→ PROBLEM:
Repeat all of the data exactly. Leave nothing out.

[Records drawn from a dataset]
[Start of Attachment]

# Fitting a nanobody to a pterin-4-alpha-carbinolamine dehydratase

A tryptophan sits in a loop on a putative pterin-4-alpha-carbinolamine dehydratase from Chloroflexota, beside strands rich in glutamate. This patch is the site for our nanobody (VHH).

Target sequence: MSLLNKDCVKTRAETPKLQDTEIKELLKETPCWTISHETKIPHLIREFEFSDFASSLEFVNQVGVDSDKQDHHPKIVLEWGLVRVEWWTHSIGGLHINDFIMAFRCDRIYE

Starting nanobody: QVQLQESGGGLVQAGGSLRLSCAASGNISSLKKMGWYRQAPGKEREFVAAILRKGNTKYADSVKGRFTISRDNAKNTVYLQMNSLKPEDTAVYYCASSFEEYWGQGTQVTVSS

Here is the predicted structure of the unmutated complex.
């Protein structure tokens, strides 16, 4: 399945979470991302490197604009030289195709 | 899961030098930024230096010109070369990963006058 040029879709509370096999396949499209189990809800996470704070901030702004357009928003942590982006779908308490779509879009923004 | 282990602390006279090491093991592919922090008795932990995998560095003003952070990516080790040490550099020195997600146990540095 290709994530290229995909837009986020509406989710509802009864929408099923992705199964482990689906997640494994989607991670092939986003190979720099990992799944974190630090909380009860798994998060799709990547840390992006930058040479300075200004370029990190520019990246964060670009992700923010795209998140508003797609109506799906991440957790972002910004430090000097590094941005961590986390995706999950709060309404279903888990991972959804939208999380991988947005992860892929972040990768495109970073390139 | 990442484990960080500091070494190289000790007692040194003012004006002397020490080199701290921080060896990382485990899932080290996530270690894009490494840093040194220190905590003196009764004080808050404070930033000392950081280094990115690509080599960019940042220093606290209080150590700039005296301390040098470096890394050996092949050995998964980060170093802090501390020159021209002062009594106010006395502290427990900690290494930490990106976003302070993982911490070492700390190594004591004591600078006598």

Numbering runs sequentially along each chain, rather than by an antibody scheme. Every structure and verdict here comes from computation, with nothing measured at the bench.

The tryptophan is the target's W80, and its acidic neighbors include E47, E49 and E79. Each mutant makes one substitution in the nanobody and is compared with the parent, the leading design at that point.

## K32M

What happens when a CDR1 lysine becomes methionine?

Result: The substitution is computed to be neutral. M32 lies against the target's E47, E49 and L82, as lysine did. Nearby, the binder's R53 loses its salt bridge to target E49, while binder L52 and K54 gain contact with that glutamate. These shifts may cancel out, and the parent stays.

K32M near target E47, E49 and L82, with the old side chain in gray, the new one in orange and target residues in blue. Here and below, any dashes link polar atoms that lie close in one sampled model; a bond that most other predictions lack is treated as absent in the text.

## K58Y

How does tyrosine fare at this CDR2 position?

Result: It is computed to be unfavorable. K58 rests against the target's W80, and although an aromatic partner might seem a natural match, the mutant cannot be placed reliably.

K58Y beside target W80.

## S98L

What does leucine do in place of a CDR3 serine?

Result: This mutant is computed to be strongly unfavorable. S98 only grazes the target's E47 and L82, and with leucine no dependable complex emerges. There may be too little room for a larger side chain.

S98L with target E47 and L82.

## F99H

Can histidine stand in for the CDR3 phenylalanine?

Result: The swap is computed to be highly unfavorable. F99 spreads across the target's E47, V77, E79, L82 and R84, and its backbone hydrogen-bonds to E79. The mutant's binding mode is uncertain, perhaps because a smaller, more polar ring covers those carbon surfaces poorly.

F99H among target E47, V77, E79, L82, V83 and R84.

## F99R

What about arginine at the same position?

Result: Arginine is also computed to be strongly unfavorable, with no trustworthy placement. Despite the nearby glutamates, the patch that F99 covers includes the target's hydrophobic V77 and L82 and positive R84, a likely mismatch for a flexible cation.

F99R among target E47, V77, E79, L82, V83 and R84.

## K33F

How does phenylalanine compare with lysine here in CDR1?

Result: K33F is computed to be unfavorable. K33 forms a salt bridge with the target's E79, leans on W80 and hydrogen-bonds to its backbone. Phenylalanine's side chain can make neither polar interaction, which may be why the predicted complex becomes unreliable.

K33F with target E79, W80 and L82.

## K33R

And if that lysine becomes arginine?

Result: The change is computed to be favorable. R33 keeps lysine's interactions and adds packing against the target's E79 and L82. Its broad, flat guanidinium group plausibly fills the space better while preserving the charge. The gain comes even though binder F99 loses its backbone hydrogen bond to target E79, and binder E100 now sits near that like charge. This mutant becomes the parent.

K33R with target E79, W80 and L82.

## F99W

[End of Attachment]

→ RESULT:
# Fitting a nanobody to a pterin-4-alpha-carbinolamine dehydratase

A tryptophan sits in a loop on a putative pterin-4-alpha-carbinolamine dehydratase from Chloroflexota, beside strands rich in glutamate. This patch is the site for our nanobody (VHH).

Target sequence: MSLLNKDCVKTRAETPKLQDTEIKELLKETPCWTISHETKIPHLIREFEFSDFASSLEFVNQVGVDSDKQDHHPKIVLEWGLVRVEWWTHSIGGLHINDFIMAFRCDRIYE

Starting nanobody: QVQLQESGGGLVQAGGSLRLSCAASGNISSLKKMGWYRQAPGKEREFVAAILRKGNTKYADSVKGRFTISRDNAKNTVYLQMNSLKPEDTAVYYCASSFEEYWGQGTQVTVSS

Here is the predicted structure of the unmutated complex.
């Protein structure tokens, strides 16, 4: 399945979470991302490197604009030289195709 | 899961030098930024230096010109070369990963006058 040029879709509370096999396949499209189990809800996470704070901030702004357009928003942590982006779908308490779509879009923004 | 282990602390006279090491093991592919922090008795932990995998560095003003952070990516080790040490550099020195997600146990540095 290709994530290229995909837009986020509406989710509802009864929408099923992705199964482990689906997640494994989607991670092939986003190979720099990992799944974190630090909380009860798994998060799709990547840390992006930058040479300075200004370029990190520019990246964060670009992700923010795209998140508003797609109506799906991440957790972002910004430090000097590094941005961590986390995706999950709060309404279903888990991972959804939208999380991988947005992860892929972040990768495109970073390139 | 990442484990960080500091070494190289000790007692040194003012004006002397020490080199701290921080060896990382485990899932080290996530270690894009490494840093040194220190905590003196009764004080808050404070930033000392950081280094990115690509080599960019940042220093606290209080150590700039005296301390040098470096890394050996092949050995998964980060170093802090501390020159021209002062009594106010006395502290427990900690290494930490990106976003302070993982911490070492700390190594004591004591600078006598």

Numbering runs sequentially along each chain, rather than by an antibody scheme. Every structure and verdict here comes from computation, with nothing measured at the bench.

The tryptophan is the target's W80, and its acidic neighbors include E47, E49 and E79. Each mutant makes one substitution in the nanobody and is compared with the parent, the leading design at that point.

## K32M

What happens when a CDR1 lysine becomes methionine?

Result: The substitution is computed to be neutral. M32 lies against the target's E47, E49 and L82, as lysine did. Nearby, the binder's R53 loses its salt bridge to target E49, while binder L52 and K54 gain contact with that glutamate. These shifts may cancel out, and the parent stays.

K32M near target E47, E49 and L82, with the old side chain in gray, the new one in orange and target residues in blue. Here and below, any dashes link polar atoms that lie close in one sampled model; a bond that most other predictions lack is treated as absent in the text.

## K58Y

How does tyrosine fare at this CDR2 position?

Result: It is computed to be unfavorable. K58 rests against the target's W80, and although an aromatic partner might seem a natural match, the mutant cannot be placed reliably.

K58Y beside target W80.

## S98L

What does leucine do in place of a CDR3 serine?

Result: This mutant is computed to be strongly unfavorable. S98 only grazes the target's E47 and L82, and with leucine no dependable complex emerges. There may be too little room for a larger side chain.

S98L with target E47 and L82.

## F99H

Can histidine stand in for the CDR3 phenylalanine?

Result: The swap is computed to be highly unfavorable. F99 spreads across the target's E47, V77, E79, L82 and R84, and its backbone hydrogen-bonds to E79. The mutant's binding mode is uncertain, perhaps because a smaller, more polar ring covers those carbon surfaces poorly.

F99H among target E47, V77, E79, L82, V83 and R84.

## F99R

What about arginine at the same position?

Result: Arginine is also computed to be strongly unfavorable, with no trustworthy placement. Despite the nearby glutamates, the patch that F99 covers includes the target's hydrophobic V77 and L82 and positive R84, a likely mismatch for a flexible cation.

F99R among target E47, V77, E79, L82, V83 and R84.

## K33F

How does phenylalanine compare with lysine here in CDR1?

Result: K33F is computed to be unfavorable. K33 forms a salt bridge with the target's E79, leans on W80 and hydrogen-bonds to its backbone. Phenylalanine's side chain can make neither polar interaction, which may be why the predicted complex becomes unreliable.

K33F with target E79, W80 and L82.

## K33R

And if that lysine becomes arginine?

Result: The change is computed to be favorable. R33 keeps lysine's interactions and adds packing against the target's E79 and L82. Its broad, flat guanidinium group plausibly fills the space better while preserving the charge. The gain comes even though binder F99 loses its backbone hydrogen bond to target E79, and binder E100 now sits near that like charge. This mutant becomes the parent.

K33R with target E79, W80 and L82.

## F99W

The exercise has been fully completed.